Kenar ortası var... Kanattan içeri gömülme var... Ara pası var... Dönen topa vurma var... Uzaktan şut atmak, o da var. İlk 10 dakika Fener futbolun içinde olan her şeyi yapıyor, seyirci zevkle oturuyordu. Fener'in baskısı ile Kayseri rakip yarı alana bile geçemiyordu. Emre, Avrupa'da en revaçta olan, ama en zor bulunan "öne ve dikine oynayıp, rakip savunmayı da çıkarmayan'' ön libero konumunu mükemmel yaparken, "Pirlo yanındaki Gattuso'' rolünü de Selçuk başarı ile yerine getiriyordu. Golü de zaten savunma çıkarken yaptığı baskı ile atıyordu Fener, dakikalarca topla oynayarak falan değil. Modern futbolun gerektirdiği şekilde.
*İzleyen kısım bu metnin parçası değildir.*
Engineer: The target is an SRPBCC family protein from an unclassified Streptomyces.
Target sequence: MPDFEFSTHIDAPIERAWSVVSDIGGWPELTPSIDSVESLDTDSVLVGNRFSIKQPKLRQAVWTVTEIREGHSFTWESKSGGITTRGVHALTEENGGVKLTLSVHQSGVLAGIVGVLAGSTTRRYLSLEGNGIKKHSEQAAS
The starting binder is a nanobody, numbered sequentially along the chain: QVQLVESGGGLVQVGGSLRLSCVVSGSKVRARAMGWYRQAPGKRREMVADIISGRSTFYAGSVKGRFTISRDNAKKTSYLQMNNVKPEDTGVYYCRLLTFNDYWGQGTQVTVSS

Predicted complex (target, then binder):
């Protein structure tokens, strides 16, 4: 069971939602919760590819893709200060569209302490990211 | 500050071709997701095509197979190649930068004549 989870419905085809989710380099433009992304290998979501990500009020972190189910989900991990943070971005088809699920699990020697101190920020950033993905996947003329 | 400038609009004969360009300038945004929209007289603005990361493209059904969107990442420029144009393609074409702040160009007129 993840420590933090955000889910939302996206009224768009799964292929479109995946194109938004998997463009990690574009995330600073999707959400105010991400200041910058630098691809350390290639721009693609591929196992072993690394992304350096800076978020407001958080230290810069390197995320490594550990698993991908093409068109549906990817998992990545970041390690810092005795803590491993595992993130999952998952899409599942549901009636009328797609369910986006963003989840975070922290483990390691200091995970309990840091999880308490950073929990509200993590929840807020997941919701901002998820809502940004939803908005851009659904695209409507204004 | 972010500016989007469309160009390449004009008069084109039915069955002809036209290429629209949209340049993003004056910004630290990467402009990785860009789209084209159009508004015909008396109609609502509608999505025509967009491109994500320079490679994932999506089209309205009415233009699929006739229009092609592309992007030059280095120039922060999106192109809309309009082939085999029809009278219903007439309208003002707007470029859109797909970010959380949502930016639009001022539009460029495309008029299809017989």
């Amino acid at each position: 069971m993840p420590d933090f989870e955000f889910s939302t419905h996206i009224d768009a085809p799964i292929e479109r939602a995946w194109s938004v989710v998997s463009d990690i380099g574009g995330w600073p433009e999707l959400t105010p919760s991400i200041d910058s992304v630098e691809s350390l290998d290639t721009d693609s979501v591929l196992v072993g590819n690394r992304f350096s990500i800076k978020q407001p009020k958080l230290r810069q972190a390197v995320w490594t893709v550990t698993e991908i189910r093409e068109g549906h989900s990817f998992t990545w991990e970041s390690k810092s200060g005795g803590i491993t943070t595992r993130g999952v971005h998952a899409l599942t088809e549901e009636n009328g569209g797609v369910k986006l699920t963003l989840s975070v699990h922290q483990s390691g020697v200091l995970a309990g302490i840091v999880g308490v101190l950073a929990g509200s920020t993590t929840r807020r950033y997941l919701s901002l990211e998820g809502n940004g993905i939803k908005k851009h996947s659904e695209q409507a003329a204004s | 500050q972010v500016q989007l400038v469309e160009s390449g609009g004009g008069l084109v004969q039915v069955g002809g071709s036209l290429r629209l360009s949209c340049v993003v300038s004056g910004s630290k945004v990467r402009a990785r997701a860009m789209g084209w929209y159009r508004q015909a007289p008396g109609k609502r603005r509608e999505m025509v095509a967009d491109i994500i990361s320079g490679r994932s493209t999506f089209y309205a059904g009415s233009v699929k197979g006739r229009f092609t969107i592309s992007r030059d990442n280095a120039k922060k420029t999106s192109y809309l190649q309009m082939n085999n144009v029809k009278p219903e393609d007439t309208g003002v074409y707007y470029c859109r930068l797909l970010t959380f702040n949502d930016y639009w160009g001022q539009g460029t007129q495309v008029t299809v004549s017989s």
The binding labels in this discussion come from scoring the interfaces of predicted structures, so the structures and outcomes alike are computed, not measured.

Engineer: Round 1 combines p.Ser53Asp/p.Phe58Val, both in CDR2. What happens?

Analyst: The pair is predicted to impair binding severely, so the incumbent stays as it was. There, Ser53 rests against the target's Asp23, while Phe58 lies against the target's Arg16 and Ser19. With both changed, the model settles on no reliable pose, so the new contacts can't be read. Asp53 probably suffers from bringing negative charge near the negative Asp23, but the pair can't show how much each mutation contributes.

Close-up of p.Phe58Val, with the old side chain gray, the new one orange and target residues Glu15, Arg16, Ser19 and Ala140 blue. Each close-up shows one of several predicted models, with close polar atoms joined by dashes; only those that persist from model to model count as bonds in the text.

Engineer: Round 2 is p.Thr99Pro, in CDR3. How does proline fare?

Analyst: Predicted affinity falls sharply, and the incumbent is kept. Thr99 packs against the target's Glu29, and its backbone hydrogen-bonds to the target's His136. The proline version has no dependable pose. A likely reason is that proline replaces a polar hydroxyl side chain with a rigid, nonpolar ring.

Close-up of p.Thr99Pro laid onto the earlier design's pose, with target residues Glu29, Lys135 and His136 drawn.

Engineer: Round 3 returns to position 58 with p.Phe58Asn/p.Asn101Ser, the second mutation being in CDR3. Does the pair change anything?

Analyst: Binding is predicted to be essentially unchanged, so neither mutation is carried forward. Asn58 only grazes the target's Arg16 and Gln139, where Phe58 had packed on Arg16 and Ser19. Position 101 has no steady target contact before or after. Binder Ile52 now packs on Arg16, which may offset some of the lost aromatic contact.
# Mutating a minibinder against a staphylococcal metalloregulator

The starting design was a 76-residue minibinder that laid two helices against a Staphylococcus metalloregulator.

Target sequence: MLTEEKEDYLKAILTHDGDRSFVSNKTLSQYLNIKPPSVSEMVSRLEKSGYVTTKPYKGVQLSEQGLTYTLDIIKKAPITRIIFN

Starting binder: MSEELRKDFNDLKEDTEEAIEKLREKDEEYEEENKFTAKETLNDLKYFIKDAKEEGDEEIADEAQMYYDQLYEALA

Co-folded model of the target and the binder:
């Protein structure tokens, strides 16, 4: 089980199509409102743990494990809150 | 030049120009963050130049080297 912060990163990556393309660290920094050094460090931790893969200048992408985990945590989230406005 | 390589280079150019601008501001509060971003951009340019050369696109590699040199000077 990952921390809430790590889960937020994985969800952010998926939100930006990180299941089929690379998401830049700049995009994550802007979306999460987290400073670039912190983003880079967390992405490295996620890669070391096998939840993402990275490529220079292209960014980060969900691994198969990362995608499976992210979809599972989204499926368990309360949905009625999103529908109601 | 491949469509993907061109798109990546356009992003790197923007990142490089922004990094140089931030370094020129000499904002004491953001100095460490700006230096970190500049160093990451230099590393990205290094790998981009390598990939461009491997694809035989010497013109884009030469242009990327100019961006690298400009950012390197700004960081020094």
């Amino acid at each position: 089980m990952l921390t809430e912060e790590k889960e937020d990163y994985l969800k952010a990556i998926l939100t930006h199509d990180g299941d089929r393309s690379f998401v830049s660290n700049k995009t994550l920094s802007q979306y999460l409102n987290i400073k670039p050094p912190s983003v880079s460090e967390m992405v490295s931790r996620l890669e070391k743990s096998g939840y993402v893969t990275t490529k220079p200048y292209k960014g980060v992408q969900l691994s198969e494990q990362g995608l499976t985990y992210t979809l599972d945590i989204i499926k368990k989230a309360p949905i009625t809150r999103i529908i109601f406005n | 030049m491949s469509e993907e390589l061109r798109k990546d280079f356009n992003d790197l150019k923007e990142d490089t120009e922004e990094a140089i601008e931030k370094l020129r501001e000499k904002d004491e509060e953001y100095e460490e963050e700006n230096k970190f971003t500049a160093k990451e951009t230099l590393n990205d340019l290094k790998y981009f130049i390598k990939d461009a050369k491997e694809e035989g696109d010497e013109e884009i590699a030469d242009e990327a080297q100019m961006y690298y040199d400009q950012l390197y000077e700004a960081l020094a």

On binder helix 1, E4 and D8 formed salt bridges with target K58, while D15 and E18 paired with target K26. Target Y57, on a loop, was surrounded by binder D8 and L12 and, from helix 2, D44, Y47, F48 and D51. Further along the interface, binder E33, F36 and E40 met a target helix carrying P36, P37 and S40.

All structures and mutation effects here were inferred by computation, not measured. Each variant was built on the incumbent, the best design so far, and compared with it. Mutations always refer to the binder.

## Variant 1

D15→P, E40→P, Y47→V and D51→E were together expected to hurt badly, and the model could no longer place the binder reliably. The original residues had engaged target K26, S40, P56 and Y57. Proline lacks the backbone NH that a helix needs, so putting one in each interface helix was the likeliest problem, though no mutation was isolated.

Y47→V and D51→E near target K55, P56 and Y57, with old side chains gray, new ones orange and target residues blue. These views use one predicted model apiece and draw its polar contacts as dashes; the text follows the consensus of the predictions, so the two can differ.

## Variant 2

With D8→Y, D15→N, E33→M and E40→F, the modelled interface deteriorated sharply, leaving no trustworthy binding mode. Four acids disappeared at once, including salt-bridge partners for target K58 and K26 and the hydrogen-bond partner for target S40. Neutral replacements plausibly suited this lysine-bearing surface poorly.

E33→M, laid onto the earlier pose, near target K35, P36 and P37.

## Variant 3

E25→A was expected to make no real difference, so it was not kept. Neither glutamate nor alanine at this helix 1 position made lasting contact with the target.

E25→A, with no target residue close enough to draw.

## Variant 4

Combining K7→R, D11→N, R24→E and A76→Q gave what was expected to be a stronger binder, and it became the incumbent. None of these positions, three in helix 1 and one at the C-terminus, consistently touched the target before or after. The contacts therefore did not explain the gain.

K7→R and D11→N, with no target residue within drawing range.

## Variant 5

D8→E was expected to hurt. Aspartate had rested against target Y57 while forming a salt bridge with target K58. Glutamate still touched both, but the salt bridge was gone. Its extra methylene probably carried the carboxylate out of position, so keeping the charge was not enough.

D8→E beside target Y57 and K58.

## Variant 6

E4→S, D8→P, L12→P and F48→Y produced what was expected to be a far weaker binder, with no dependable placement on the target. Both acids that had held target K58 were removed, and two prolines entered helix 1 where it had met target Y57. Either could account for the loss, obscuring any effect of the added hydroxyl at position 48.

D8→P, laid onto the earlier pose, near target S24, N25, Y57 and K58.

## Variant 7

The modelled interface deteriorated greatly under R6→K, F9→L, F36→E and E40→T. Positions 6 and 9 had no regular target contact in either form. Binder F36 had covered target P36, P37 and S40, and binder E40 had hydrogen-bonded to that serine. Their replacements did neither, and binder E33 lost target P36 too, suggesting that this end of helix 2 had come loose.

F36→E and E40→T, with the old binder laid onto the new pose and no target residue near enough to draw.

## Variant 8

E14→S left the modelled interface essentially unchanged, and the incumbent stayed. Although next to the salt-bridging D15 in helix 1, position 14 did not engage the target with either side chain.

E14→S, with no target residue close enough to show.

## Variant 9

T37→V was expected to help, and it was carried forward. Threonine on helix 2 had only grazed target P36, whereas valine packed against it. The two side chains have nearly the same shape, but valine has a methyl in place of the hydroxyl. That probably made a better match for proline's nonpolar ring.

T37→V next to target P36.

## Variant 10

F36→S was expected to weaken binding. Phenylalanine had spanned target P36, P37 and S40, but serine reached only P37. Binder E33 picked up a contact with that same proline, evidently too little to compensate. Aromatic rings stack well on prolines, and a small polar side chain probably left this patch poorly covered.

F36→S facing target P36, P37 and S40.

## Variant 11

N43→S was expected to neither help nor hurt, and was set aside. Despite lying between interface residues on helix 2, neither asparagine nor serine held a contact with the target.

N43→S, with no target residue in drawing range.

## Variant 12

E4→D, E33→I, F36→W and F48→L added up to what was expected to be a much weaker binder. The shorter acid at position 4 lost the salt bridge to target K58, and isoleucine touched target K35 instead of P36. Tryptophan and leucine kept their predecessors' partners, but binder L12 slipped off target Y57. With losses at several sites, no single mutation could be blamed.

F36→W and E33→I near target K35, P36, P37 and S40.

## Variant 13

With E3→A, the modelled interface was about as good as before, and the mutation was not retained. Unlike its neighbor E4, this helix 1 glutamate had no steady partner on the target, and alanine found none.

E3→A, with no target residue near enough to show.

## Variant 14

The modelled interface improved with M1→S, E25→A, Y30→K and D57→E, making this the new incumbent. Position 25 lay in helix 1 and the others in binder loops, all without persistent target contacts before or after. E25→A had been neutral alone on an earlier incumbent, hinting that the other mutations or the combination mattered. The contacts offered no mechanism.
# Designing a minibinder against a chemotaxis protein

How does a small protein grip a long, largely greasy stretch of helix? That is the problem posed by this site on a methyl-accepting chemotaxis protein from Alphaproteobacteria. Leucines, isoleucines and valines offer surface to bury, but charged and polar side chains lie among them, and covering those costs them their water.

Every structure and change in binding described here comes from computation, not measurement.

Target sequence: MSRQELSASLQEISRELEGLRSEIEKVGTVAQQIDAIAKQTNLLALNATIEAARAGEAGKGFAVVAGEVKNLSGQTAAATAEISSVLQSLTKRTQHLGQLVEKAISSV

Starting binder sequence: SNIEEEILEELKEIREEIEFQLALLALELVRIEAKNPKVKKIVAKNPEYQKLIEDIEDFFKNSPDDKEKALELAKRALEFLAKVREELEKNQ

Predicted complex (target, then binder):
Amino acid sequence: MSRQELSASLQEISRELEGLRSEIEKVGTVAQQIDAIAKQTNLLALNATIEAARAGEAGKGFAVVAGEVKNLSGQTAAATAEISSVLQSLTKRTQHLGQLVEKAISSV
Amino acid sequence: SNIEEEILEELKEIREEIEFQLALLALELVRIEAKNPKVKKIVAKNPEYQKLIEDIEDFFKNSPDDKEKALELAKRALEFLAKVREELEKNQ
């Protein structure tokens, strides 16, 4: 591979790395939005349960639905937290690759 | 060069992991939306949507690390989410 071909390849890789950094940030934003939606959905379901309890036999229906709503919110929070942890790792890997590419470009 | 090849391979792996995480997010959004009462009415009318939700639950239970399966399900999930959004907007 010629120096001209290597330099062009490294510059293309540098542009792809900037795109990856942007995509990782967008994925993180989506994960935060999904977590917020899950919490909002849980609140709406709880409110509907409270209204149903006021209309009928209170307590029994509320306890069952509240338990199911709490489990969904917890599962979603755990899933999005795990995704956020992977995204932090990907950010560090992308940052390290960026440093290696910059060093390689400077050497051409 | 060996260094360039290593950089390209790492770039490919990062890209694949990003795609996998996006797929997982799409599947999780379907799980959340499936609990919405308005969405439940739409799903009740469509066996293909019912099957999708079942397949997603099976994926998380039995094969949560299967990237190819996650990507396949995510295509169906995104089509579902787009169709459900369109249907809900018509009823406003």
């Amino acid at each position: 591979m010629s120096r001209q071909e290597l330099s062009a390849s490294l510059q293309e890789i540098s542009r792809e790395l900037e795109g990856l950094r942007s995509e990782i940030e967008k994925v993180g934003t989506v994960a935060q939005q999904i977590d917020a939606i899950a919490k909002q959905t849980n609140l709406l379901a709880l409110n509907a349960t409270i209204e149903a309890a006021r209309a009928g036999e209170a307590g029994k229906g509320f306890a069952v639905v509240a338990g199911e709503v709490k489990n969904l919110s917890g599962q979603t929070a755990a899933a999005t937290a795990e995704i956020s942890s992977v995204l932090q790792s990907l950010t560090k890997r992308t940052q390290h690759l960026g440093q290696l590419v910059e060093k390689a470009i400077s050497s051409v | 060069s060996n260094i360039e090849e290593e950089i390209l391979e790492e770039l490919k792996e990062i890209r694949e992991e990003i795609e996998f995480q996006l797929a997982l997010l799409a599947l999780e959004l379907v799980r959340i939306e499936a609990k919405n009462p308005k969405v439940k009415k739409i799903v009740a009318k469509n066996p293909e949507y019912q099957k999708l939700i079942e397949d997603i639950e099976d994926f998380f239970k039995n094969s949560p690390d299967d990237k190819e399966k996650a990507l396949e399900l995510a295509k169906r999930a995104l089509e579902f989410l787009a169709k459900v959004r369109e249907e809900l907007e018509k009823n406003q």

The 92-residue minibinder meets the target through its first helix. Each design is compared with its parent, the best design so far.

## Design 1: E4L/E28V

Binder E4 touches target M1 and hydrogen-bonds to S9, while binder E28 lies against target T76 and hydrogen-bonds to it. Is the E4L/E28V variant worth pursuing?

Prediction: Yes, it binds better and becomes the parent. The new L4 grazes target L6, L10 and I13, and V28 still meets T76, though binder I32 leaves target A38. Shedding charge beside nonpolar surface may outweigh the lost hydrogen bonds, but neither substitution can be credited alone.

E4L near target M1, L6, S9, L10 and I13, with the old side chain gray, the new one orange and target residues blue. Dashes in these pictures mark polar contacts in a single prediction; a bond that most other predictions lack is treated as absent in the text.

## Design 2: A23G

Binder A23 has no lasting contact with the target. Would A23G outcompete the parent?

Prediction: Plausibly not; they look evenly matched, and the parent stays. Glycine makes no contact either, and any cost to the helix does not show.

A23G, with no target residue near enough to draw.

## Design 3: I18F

Yani 8 saniyede 3 pasla Alex'in kadife pasına Gökhan'ın "ben golcüyüm'' diyen "topa şaplak'' vuruşu ile. Özer'in etkisizliği,Topuz'un istekli ama sonuç bölgesindeki beceriksiz oyunu dışında problemi yoktu takımın...
Volkan oynuyor mu?
Tek gol silahı olan Makukula'ya da Lugano nefes aldırmayınca pozisyon için Fener kalesine bile gelemeyen Kayseri'den sonra maçı beraber seyrettiğim TRT 1'in koordinatörü Kürşat Özkök ilk yarı sonu espriyi patlatıyordu: "Volkan oynuyor mu arkadaşlar.'' Fener'in bundan sonra bu formunun altına düşmeyeceğini gösteren en önemli gösterge bu temponun 90 dakika devam etmesi idi. Takım özgüvenini müthiş bir şekilde kazanmış gözüküyordu. Lugano'yu korner golü öncesi tutan hiçbir Kayserili'nin olmaması gibi hatalar da takımın ekmeğine yağ sürüyordu. Fener ile ilgili ilk yarı biterken yazdığım "Fener'e sallayanlar 2 ay sonra ekmeksiz kalacaklar'' yazımı desteklercesine oynuyordu. Bu oyunda en önemli katkı da Daum'un değil, bir arada oynama becerisini kazanmış ve onurunu her şeyin önüne almış oyuncularındı. Emre'nin, Selçuk'un, Gökhan'ın, Topuz'un hatta Santos'un yüreği çimlerin üstünde idi dün gece.
Ayrıntılar için lütfen tıklayın.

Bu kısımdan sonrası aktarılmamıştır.